### What to work on
Find how many lines below mention "sequence". Nothing but the number is needed.

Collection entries
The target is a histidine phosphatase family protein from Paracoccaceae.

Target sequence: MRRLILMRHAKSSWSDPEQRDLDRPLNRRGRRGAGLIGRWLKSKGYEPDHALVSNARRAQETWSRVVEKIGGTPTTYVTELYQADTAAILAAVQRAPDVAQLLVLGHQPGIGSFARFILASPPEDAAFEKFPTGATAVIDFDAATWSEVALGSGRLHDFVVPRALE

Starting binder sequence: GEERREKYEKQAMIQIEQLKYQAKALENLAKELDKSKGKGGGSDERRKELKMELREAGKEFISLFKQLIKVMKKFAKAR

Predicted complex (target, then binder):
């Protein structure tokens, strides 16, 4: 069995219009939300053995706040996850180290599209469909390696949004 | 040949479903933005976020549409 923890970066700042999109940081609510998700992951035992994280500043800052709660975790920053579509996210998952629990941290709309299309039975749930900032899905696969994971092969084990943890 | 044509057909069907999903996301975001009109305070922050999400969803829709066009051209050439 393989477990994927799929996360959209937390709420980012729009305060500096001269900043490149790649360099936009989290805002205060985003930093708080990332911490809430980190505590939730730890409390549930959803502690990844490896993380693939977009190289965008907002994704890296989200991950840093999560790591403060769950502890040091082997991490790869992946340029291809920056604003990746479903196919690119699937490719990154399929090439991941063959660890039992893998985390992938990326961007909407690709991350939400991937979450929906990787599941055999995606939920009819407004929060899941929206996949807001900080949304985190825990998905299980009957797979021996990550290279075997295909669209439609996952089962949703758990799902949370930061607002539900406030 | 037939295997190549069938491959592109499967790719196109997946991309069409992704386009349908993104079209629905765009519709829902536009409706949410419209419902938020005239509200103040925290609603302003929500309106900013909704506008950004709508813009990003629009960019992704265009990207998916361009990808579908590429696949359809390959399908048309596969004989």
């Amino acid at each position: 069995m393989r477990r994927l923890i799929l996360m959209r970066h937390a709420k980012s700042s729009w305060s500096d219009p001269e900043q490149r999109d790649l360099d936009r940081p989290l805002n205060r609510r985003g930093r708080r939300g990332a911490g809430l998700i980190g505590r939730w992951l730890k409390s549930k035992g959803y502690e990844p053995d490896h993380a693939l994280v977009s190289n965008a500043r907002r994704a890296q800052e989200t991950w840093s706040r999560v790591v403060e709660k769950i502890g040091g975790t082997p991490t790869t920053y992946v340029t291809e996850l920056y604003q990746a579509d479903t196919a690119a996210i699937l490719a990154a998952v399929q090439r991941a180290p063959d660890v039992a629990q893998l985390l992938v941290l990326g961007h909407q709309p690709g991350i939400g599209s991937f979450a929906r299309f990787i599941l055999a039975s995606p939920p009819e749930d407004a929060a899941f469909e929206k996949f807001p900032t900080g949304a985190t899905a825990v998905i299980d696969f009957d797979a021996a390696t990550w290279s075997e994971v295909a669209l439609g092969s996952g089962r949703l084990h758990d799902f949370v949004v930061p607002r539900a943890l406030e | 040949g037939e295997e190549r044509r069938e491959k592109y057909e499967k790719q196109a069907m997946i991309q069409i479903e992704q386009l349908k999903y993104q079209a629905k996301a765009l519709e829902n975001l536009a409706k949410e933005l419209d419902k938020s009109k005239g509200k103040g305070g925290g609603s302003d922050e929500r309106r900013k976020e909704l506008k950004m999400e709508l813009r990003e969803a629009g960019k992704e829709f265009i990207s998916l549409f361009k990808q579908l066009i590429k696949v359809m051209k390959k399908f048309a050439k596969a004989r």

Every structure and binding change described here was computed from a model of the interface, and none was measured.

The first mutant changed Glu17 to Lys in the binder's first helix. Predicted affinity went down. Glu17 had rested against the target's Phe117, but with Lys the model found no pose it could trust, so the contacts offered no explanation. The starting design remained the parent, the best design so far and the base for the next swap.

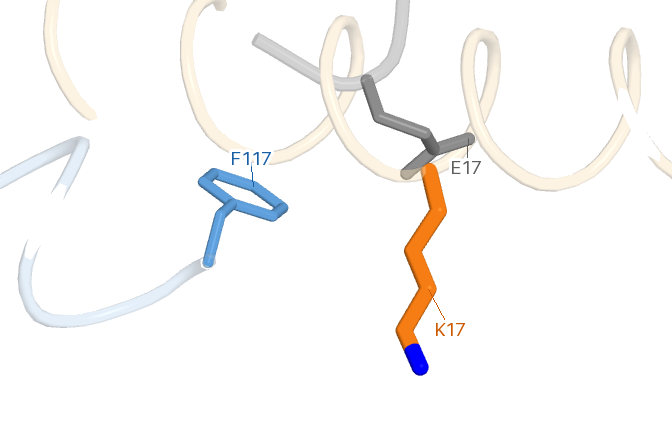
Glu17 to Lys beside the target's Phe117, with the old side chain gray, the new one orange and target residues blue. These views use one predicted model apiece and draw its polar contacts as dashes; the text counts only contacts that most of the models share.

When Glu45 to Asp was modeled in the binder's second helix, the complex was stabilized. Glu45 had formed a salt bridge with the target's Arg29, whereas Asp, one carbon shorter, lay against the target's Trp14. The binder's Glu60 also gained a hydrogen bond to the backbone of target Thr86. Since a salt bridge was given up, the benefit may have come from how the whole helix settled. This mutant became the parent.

### Result of this exercise
2